_REQUIRED WORK_
If a line in the data below contains "here", copy it.

Recorded data:
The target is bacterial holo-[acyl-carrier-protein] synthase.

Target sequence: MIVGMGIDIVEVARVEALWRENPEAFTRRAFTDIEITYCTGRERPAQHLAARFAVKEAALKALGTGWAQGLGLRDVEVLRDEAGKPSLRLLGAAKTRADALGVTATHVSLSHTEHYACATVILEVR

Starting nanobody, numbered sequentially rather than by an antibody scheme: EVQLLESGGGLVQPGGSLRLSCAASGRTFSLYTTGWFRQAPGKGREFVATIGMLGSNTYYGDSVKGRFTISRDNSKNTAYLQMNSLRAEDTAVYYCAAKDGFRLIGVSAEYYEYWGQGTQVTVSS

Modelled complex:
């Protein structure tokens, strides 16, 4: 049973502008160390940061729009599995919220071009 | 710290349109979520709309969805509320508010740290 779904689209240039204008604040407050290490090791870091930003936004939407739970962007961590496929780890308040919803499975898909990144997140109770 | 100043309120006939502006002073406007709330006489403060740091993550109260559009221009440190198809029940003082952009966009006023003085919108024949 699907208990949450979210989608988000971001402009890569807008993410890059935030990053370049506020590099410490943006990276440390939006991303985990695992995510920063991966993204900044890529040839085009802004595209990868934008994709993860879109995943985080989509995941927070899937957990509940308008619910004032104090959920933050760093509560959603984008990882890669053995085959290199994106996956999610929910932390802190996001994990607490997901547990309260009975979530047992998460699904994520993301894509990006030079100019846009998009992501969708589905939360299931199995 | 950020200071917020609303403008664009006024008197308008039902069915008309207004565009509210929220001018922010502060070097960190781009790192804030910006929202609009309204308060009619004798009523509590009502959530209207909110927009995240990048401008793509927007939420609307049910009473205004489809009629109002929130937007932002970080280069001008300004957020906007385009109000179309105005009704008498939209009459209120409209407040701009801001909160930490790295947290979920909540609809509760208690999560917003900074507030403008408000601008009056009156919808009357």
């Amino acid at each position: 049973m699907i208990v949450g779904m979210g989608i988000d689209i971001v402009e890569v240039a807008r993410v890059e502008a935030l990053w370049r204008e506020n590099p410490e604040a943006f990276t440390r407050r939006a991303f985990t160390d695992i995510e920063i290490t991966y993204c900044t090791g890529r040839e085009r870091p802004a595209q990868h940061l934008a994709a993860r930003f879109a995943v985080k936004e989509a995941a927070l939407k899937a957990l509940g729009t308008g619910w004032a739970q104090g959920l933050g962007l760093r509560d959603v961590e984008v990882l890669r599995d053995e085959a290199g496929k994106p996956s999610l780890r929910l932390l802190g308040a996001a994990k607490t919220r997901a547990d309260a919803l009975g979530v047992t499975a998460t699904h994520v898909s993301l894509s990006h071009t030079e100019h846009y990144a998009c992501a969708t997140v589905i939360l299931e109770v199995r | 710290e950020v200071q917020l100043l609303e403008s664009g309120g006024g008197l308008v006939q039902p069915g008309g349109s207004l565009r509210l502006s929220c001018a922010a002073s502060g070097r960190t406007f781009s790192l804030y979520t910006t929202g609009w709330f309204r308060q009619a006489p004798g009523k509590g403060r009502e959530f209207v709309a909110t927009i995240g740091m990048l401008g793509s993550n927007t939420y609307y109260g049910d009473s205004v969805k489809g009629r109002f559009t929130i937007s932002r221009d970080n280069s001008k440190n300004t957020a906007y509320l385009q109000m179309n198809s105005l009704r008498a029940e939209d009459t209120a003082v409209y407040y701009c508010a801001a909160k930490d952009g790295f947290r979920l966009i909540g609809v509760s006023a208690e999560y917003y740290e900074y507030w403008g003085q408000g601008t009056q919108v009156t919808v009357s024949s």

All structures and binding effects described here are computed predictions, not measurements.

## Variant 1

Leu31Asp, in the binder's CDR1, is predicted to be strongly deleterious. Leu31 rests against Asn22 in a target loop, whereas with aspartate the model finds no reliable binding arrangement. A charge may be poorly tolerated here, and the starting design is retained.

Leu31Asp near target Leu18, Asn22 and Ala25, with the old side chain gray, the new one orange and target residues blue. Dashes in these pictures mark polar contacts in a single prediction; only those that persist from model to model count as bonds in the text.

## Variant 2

_WRITTEN SOLUTION_
All structures and binding effects described here are computed predictions, not measurements.
Leu31Asp, in the binder's CDR1, is predicted to be strongly deleterious. Leu31 rests against Asn22 in a target loop, whereas with aspartate the model finds no reliable binding arrangement. A charge may be poorly tolerated here, and the starting design is retained.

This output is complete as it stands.